US stocks finished little changed yesterday as disappointing outlooks from healthcare companies offset strong earnings from Morgan Stanley and Apple.
Healthcare stocks took a beating after both Abbott Laboratories and Gilead cut profit forecasts.
Both Abbott and Gilead cited the impact of costs from US healthcare reform in their outlooks.
The two represented a setback in an otherwise upbeat earnings season so far. “We still have a lot more news on how healthcare stocks are going to be affected. Slowly people will figure out winners and losers as the law gets implemented,” said Giri Cherukuri, head trader at OakBrook Investments Lisle, Illinois. “With all the good earnings we’ve had lately, you’re getting a bit of profit-taking.”
The Dow Jones industrial average edged up 7.86 points, or 0.07 per cent, at 11,124.92.

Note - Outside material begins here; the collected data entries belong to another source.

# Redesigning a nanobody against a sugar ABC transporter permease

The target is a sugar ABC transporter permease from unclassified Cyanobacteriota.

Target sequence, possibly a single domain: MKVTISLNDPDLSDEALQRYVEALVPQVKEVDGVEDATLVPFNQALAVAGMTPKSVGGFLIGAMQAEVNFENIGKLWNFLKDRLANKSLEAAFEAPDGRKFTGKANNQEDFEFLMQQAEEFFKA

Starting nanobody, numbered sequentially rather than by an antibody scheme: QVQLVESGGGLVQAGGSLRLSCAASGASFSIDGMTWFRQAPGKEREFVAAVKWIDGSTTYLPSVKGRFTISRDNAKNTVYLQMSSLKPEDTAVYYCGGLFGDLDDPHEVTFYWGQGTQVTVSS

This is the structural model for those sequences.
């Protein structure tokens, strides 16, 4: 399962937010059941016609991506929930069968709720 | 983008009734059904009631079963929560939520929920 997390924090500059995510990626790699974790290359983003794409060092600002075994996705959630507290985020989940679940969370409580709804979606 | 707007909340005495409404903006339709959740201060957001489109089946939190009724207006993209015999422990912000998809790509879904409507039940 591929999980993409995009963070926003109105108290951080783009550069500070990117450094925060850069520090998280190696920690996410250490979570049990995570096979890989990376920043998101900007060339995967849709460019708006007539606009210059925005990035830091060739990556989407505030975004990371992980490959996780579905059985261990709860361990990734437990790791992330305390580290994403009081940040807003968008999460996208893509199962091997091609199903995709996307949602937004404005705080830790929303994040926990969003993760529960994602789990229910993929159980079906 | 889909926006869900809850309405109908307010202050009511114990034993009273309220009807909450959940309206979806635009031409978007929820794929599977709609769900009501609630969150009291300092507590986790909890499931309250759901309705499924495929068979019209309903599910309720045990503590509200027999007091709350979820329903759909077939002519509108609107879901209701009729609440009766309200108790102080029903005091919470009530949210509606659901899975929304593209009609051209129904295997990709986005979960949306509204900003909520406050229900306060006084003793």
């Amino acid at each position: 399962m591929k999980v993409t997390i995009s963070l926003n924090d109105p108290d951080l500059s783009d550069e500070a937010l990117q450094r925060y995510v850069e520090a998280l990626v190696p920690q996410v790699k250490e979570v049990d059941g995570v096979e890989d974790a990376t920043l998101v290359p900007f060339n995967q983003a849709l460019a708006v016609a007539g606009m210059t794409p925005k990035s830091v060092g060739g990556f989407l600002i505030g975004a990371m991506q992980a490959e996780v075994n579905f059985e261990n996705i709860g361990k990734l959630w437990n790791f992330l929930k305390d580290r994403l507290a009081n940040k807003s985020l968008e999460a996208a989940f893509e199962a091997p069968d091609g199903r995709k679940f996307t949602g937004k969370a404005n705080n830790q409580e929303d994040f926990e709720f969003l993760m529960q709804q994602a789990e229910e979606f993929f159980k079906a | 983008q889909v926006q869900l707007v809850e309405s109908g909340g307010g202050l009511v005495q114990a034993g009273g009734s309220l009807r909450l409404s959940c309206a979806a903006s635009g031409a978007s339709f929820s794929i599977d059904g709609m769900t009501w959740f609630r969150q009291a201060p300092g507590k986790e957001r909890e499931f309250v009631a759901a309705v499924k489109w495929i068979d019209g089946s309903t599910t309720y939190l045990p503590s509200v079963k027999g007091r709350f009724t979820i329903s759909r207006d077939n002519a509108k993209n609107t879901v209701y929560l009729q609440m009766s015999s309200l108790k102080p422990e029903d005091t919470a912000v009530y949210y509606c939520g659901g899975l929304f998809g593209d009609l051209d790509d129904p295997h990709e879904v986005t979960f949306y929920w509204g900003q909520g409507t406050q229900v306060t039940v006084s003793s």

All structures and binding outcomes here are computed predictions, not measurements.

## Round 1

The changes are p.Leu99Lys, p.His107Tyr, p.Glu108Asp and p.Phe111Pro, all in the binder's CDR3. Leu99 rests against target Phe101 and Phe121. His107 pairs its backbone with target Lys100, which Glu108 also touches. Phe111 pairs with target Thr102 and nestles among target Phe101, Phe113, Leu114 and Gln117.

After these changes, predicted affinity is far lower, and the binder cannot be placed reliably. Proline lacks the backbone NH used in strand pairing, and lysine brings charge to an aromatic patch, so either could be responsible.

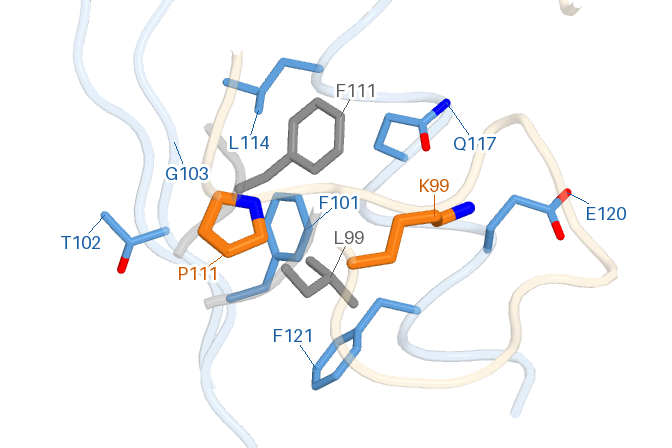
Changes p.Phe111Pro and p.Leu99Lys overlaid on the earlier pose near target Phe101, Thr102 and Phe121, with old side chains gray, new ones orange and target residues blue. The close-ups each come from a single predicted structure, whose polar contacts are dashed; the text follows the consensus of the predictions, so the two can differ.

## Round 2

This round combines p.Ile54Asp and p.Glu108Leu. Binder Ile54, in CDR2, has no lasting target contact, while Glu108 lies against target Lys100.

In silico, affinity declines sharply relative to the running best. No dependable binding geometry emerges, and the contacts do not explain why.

The Standard & Poor’s 500 Index dipped 1.23 points, or 0.10 per cent, to 1,205.94.
The Nasdaq Composite Index inched up 4.30 points, or 0.17 per cent, to 2,504.61.
After the closing bell, investors received more disappointing outlooks that may pressure the market today. Chipmaker Qualcomm gave a weak forecast for the current quarter and full year, sending its stock down six per cent to $39.95 in after-hours trading.